俪寿华忙摆手:“马大人,这太贵重了,我们不能要。”俪好德也攥着衣角,有些不知所措。
“拿着吧。”马渊语气温和却带着不容推辞的坚持,“往后都是熟人了,不必见外。
窦明也在一旁笑道:“妹妹们就收下吧,马渊的心意,也是咱们的心意。往后常来常往,这点东西算不得什么。”
俪家姐妹见他们这般坚持,又瞧着那些流光溢彩的首饰实在惹人喜欢,便红着脸谢了,由着掌柜将选好的珠宝仔细包进锦盒里。窦昭在一旁看着,悄悄碰了碰窦明的胳膊,眼里带着点促狭的笑意这位马大人,倒是大方得很。
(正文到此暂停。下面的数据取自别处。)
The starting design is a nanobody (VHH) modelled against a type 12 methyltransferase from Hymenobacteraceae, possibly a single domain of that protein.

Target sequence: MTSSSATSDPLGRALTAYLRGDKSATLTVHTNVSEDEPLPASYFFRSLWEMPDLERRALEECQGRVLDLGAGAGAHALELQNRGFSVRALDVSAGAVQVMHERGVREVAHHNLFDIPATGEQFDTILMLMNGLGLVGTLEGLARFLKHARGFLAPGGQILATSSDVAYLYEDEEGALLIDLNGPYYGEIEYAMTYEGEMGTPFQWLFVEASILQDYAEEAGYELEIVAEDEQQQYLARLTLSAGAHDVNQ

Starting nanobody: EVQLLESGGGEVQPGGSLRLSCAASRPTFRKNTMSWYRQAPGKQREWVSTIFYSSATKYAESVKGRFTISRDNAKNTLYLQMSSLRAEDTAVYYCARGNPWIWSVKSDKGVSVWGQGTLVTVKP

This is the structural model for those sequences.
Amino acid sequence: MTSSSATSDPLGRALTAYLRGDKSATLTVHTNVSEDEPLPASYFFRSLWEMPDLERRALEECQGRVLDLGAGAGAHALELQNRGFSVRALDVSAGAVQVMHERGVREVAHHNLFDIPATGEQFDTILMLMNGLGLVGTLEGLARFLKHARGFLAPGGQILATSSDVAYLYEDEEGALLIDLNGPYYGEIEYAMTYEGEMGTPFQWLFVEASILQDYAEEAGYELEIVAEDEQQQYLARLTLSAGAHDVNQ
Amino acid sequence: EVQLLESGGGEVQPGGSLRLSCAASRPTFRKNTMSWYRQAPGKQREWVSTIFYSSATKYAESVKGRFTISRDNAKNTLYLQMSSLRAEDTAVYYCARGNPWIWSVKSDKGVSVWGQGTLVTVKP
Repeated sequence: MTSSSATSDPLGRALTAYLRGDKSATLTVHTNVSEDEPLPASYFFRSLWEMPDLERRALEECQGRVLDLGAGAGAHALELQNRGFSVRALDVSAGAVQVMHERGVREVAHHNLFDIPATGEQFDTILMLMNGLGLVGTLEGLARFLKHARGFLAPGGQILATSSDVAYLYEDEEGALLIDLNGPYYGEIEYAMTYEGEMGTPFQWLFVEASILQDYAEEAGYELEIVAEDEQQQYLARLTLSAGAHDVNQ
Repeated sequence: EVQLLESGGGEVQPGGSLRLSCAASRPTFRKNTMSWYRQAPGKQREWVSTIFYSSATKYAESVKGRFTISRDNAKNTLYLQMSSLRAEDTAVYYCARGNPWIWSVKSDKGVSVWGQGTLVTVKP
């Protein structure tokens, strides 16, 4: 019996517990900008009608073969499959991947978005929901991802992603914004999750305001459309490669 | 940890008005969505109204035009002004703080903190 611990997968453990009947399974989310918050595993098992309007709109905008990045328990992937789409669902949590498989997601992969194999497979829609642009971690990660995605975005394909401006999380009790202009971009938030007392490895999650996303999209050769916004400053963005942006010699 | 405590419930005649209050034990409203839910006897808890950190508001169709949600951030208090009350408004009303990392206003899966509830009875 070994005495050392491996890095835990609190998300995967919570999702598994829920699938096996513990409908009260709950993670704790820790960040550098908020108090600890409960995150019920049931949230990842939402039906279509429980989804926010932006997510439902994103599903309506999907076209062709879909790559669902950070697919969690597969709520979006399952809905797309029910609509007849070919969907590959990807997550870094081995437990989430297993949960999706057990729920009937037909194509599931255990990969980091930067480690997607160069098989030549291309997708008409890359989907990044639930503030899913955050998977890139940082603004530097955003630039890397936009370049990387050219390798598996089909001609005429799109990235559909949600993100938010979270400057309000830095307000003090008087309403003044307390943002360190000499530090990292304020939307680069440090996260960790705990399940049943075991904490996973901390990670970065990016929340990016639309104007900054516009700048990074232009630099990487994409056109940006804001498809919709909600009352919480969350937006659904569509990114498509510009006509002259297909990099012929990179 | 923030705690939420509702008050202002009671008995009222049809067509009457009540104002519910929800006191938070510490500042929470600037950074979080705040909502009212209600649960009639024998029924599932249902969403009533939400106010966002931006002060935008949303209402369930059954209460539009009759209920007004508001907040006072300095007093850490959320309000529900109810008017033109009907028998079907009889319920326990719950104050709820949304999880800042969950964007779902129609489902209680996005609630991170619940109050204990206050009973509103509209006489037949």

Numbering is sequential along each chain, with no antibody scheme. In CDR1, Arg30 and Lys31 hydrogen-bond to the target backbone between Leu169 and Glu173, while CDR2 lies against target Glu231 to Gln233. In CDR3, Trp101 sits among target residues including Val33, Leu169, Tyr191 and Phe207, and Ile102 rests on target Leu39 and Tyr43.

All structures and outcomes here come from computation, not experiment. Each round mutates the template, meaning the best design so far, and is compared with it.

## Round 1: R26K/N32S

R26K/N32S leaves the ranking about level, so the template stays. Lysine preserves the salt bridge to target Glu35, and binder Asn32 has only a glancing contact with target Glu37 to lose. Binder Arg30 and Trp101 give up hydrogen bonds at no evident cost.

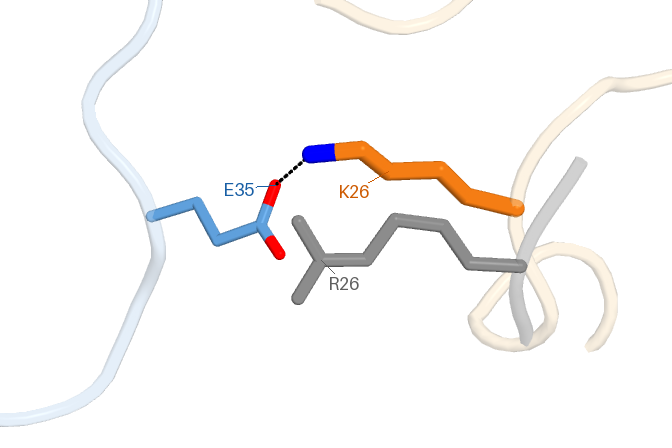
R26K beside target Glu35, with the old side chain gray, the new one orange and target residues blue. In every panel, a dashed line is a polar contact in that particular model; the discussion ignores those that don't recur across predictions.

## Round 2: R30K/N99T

马渊见众人都挑选到了心仪的珠宝,便跟掌柜结账了,掌柜将珠宝包装进锦盒。
锦盒被侍女妥帖收进随身的包袱里,姑娘们脸上都带着几分雀跃,脚步也轻快了许多。窦明指着前头挂着“泥人张”幌子的摊子笑道:“听说他家新捏了套《西厢记》的小像,咱们去瞧瞧?”窦昭笑着应好,俪家姐妹也好奇地跟上,五个身影在人群里穿梭,时而为街边艺人的杂耍喝彩,时而对着糖画摊子上的花样争论,银铃般的笑语洒了一路。